Write out, word for word, only the lines from the one containing "Phe39Tyr beside target" through the final line of the data.
-.-.-
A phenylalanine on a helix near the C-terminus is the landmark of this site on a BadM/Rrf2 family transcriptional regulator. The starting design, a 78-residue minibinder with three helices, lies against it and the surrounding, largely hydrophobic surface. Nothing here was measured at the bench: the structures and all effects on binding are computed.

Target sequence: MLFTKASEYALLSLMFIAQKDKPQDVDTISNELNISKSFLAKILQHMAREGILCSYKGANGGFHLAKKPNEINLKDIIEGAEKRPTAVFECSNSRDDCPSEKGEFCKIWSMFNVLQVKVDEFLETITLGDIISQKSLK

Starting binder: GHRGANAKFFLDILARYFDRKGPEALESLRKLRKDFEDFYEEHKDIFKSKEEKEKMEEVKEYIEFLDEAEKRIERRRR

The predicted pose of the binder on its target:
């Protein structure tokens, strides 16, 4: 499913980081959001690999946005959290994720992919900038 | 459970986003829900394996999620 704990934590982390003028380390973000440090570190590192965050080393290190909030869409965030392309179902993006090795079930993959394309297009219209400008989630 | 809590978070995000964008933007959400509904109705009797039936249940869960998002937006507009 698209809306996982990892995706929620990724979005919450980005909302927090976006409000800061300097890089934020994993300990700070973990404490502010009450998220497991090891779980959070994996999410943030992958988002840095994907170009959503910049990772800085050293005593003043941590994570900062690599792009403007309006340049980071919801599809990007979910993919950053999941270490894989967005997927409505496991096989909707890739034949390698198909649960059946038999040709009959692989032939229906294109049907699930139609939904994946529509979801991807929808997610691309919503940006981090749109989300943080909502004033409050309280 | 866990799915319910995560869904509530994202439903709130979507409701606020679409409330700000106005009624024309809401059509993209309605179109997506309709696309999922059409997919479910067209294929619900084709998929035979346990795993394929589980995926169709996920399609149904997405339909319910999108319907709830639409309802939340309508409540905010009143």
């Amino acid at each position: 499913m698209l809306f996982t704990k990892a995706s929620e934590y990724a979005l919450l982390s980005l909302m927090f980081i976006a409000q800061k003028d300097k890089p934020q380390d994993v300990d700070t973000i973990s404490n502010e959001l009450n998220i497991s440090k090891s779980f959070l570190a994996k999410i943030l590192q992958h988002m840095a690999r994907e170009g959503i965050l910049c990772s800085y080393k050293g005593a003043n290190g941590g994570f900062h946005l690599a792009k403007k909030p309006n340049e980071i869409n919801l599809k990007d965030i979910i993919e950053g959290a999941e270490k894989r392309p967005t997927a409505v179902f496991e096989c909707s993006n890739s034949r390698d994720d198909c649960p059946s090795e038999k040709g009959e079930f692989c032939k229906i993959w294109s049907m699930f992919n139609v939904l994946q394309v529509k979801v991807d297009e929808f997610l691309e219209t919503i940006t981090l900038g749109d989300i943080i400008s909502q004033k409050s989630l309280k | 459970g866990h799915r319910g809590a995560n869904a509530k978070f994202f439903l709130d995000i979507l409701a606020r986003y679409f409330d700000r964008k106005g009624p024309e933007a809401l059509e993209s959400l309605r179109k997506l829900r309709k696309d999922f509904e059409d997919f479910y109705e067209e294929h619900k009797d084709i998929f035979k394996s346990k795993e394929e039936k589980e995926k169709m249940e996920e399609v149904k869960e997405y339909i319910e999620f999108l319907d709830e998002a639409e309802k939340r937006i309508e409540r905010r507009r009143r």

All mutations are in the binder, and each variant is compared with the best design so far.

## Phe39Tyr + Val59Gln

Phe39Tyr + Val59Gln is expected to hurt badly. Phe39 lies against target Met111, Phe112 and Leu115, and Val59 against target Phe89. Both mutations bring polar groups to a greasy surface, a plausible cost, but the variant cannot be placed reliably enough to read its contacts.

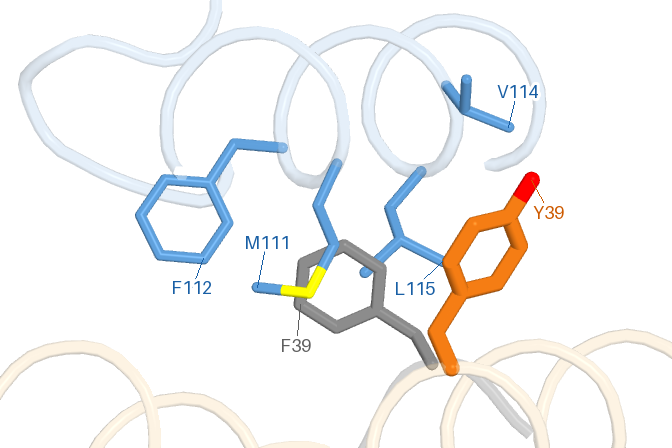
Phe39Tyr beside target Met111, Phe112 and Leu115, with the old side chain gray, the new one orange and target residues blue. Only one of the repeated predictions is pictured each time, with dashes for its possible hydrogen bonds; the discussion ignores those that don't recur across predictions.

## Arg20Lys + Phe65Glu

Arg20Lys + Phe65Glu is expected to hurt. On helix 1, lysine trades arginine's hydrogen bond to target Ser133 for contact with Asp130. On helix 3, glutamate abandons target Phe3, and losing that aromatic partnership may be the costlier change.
-.-.-
Problem solution:
Phe39Tyr beside target Met111, Phe112 and Leu115, with the old side chain gray, the new one orange and target residues blue. Only one of the repeated predictions is pictured each time, with dashes for its possible hydrogen bonds; the discussion ignores those that don't recur across predictions.

## Arg20Lys + Phe65Glu

Arg20Lys + Phe65Glu is expected to hurt. On helix 1, lysine trades arginine's hydrogen bond to target Ser133 for contact with Asp130. On helix 3, glutamate abandons target Phe3, and losing that aromatic partnership may be the costlier change.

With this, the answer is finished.